::: INPUT DATA

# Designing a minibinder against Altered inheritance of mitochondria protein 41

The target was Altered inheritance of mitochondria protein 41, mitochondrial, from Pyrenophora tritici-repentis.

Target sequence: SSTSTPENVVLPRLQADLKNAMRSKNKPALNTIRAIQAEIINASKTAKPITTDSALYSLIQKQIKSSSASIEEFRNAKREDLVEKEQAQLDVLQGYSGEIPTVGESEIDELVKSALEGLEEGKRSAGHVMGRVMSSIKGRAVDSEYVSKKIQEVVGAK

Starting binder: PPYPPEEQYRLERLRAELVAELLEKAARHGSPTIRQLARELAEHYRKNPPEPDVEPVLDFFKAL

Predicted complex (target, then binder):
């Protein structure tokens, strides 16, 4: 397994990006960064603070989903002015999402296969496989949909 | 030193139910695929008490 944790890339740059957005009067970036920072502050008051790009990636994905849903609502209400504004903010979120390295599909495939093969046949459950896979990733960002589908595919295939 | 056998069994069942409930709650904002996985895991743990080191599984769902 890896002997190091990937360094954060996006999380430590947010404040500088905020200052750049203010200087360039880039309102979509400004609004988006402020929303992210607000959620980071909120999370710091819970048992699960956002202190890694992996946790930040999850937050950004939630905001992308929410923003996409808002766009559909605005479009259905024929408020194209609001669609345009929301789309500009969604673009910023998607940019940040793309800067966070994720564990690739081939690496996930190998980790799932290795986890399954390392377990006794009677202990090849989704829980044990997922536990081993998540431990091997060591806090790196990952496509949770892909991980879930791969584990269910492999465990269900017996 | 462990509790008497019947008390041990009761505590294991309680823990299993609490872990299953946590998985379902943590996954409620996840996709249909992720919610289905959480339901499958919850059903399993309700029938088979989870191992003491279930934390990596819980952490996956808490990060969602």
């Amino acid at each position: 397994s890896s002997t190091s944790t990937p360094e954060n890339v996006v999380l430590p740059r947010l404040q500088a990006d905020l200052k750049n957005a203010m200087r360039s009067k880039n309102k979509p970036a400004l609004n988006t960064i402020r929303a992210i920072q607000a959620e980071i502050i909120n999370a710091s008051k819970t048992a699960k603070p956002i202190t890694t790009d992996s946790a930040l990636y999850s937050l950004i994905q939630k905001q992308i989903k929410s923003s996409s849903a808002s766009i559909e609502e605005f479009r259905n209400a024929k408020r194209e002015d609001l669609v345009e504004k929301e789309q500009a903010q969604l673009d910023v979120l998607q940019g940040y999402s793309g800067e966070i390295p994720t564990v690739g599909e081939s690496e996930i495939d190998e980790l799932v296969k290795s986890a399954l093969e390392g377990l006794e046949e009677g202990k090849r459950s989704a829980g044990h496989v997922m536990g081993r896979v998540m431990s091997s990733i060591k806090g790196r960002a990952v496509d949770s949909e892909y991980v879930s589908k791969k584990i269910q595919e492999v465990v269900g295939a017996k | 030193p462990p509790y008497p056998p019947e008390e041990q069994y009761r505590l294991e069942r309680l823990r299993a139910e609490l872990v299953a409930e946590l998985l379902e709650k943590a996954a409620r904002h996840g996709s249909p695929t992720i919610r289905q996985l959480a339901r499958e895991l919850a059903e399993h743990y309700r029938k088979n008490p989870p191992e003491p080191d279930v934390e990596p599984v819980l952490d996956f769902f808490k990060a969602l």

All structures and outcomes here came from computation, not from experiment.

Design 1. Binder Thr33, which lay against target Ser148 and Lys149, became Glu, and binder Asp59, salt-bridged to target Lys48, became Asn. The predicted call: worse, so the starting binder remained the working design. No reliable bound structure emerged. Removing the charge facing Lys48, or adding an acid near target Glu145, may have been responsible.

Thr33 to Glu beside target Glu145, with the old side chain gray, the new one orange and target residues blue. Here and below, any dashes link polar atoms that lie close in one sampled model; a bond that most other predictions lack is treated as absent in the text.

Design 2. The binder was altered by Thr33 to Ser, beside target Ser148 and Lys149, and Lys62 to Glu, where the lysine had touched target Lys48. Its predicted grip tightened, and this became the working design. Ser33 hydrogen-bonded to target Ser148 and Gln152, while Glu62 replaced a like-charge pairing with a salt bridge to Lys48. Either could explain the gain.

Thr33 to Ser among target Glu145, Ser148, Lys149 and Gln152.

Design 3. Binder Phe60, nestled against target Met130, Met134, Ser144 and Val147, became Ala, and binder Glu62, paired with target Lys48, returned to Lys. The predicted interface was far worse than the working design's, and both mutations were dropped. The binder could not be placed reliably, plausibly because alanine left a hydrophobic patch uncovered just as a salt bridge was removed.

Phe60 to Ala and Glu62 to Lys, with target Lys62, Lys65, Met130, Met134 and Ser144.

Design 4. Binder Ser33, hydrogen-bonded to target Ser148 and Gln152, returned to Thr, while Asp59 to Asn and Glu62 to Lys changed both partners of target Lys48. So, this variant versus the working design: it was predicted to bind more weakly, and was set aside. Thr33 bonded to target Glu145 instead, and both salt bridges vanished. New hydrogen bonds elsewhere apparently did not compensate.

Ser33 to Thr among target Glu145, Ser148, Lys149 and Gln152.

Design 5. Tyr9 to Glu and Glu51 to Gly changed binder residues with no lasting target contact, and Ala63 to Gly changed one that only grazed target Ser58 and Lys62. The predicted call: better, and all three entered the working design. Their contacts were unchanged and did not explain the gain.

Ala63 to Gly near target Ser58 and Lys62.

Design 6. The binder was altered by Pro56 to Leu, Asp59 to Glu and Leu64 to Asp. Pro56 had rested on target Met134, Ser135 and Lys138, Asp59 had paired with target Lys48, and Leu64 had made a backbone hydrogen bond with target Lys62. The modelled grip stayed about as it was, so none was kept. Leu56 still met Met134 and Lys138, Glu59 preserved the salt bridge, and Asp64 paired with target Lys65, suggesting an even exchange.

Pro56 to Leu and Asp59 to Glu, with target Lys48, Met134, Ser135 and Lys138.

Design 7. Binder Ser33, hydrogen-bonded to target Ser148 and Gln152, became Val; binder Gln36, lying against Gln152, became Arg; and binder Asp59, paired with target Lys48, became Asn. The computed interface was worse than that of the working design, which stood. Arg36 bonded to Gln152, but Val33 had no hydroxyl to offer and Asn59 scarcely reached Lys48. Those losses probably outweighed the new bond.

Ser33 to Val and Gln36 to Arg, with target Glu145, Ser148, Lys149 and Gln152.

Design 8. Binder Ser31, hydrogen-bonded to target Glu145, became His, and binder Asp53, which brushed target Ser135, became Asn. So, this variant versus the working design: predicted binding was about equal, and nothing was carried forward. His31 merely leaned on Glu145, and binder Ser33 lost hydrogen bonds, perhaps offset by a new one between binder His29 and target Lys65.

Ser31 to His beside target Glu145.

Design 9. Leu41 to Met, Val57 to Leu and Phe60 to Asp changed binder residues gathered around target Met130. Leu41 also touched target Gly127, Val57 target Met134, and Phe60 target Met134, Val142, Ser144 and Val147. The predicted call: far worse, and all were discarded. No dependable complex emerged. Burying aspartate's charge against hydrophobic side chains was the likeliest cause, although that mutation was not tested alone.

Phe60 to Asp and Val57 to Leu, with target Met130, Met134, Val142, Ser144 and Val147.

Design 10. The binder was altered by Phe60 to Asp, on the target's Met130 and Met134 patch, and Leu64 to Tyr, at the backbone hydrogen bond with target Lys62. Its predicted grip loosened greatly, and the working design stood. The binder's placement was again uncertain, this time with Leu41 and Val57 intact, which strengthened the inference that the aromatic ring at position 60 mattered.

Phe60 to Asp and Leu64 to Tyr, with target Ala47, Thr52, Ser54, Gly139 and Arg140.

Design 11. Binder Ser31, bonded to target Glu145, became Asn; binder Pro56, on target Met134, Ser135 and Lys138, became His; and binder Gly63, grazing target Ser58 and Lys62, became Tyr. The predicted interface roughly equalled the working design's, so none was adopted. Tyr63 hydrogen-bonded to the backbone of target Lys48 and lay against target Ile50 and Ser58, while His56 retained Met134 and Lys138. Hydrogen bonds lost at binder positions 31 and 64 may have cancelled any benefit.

::::::

→ YOUR ASSIGNMENT:
Output the data exactly, from the first line through the line that holds "The target was", so that no later line appears.

→ ANSWER TO THE EXERCISE:
# Designing a minibinder against Altered inheritance of mitochondria protein 41

The target was Altered inheritance of mitochondria protein 41, mitochondrial, from Pyrenophora tritici-repentis.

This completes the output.